▸ **What is needed**
Your task is to return the data below, word for word.

══ Dataset excerpts

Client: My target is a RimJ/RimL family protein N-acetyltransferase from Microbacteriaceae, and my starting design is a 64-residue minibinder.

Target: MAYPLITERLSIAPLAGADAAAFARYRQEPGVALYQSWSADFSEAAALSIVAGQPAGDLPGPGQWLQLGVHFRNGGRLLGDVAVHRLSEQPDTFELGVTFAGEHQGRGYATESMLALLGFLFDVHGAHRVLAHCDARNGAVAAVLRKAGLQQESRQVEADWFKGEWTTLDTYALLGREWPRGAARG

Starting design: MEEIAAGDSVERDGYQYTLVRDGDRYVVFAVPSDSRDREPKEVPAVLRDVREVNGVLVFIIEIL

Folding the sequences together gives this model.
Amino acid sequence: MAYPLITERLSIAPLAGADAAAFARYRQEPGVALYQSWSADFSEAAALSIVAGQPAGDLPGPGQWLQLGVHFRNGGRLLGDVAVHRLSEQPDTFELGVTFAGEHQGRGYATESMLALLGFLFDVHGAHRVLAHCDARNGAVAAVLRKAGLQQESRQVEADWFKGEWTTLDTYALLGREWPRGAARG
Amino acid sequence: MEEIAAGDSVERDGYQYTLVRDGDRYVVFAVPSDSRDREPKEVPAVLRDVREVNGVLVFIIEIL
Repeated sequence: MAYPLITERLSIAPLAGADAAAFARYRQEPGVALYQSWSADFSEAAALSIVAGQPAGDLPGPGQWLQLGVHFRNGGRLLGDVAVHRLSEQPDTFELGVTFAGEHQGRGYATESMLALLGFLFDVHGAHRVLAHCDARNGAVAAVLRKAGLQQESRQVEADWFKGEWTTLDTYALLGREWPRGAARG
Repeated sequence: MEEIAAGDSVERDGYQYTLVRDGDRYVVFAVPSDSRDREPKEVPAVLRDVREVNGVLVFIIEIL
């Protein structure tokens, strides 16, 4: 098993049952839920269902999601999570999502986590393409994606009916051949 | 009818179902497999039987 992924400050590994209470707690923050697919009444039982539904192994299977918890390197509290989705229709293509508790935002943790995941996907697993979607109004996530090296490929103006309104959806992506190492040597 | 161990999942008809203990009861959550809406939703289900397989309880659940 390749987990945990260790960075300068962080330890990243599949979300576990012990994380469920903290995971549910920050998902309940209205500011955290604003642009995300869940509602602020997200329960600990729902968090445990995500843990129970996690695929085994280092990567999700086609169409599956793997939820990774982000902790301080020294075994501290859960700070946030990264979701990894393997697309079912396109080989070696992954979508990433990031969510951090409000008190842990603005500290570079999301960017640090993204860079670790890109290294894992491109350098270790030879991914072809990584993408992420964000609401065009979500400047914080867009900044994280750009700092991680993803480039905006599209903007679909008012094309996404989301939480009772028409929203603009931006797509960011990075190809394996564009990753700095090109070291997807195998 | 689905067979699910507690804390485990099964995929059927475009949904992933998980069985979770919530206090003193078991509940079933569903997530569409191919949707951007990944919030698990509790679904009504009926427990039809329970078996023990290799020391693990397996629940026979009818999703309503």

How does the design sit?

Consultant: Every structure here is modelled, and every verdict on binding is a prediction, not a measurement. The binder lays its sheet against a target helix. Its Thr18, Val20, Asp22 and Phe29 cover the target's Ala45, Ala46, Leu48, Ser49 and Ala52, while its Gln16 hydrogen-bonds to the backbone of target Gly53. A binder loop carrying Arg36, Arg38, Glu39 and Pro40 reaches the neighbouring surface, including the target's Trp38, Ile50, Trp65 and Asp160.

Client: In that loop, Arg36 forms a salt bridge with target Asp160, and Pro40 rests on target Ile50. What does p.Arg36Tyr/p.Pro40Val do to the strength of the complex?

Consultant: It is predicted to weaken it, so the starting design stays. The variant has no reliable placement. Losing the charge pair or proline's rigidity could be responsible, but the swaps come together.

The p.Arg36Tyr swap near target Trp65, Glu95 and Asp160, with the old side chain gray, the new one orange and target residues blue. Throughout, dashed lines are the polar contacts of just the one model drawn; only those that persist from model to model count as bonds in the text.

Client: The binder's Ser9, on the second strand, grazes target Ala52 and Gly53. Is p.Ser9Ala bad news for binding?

════

▸ **Final answer**
Client: My target is a RimJ/RimL family protein N-acetyltransferase from Microbacteriaceae, and my starting design is a 64-residue minibinder.

Target: MAYPLITERLSIAPLAGADAAAFARYRQEPGVALYQSWSADFSEAAALSIVAGQPAGDLPGPGQWLQLGVHFRNGGRLLGDVAVHRLSEQPDTFELGVTFAGEHQGRGYATESMLALLGFLFDVHGAHRVLAHCDARNGAVAAVLRKAGLQQESRQVEADWFKGEWTTLDTYALLGREWPRGAARG

Starting design: MEEIAAGDSVERDGYQYTLVRDGDRYVVFAVPSDSRDREPKEVPAVLRDVREVNGVLVFIIEIL

Folding the sequences together gives this model.
Amino acid sequence: MAYPLITERLSIAPLAGADAAAFARYRQEPGVALYQSWSADFSEAAALSIVAGQPAGDLPGPGQWLQLGVHFRNGGRLLGDVAVHRLSEQPDTFELGVTFAGEHQGRGYATESMLALLGFLFDVHGAHRVLAHCDARNGAVAAVLRKAGLQQESRQVEADWFKGEWTTLDTYALLGREWPRGAARG
Amino acid sequence: MEEIAAGDSVERDGYQYTLVRDGDRYVVFAVPSDSRDREPKEVPAVLRDVREVNGVLVFIIEIL
Repeated sequence: MAYPLITERLSIAPLAGADAAAFARYRQEPGVALYQSWSADFSEAAALSIVAGQPAGDLPGPGQWLQLGVHFRNGGRLLGDVAVHRLSEQPDTFELGVTFAGEHQGRGYATESMLALLGFLFDVHGAHRVLAHCDARNGAVAAVLRKAGLQQESRQVEADWFKGEWTTLDTYALLGREWPRGAARG
Repeated sequence: MEEIAAGDSVERDGYQYTLVRDGDRYVVFAVPSDSRDREPKEVPAVLRDVREVNGVLVFIIEIL
């Protein structure tokens, strides 16, 4: 098993049952839920269902999601999570999502986590393409994606009916051949 | 009818179902497999039987 992924400050590994209470707690923050697919009444039982539904192994299977918890390197509290989705229709293509508790935002943790995941996907697993979607109004996530090296490929103006309104959806992506190492040597 | 161990999942008809203990009861959550809406939703289900397989309880659940 390749987990945990260790960075300068962080330890990243599949979300576990012990994380469920903290995971549910920050998902309940209205500011955290604003642009995300869940509602602020997200329960600990729902968090445990995500843990129970996690695929085994280092990567999700086609169409599956793997939820990774982000902790301080020294075994501290859960700070946030990264979701990894393997697309079912396109080989070696992954979508990433990031969510951090409000008190842990603005500290570079999301960017640090993204860079670790890109290294894992491109350098270790030879991914072809990584993408992420964000609401065009979500400047914080867009900044994280750009700092991680993803480039905006599209903007679909008012094309996404989301939480009772028409929203603009931006797509960011990075190809394996564009990753700095090109070291997807195998 | 689905067979699910507690804390485990099964995929059927475009949904992933998980069985979770919530206090003193078991509940079933569903997530569409191919949707951007990944919030698990509790679904009504009926427990039809329970078996023990290799020391693990397996629940026979009818999703309503």

How does the design sit?

Consultant: Every structure here is modelled, and every verdict on binding is a prediction, not a measurement. The binder lays its sheet against a target helix. Its Thr18, Val20, Asp22 and Phe29 cover the target's Ala45, Ala46, Leu48, Ser49 and Ala52, while its Gln16 hydrogen-bonds to the backbone of target Gly53. A binder loop carrying Arg36, Arg38, Glu39 and Pro40 reaches the neighbouring surface, including the target's Trp38, Ile50, Trp65 and Asp160.

Client: In that loop, Arg36 forms a salt bridge with target Asp160, and Pro40 rests on target Ile50. What does p.Arg36Tyr/p.Pro40Val do to the strength of the complex?

Consultant: It is predicted to weaken it, so the starting design stays. The variant has no reliable placement. Losing the charge pair or proline's rigidity could be responsible, but the swaps come together.

The p.Arg36Tyr swap near target Trp65, Glu95 and Asp160, with the old side chain gray, the new one orange and target residues blue. Throughout, dashed lines are the polar contacts of just the one model drawn; only those that persist from model to model count as bonds in the text.

Client: The binder's Ser9, on the second strand, grazes target Ala52 and Gly53. Is p.Ser9Ala bad news for binding?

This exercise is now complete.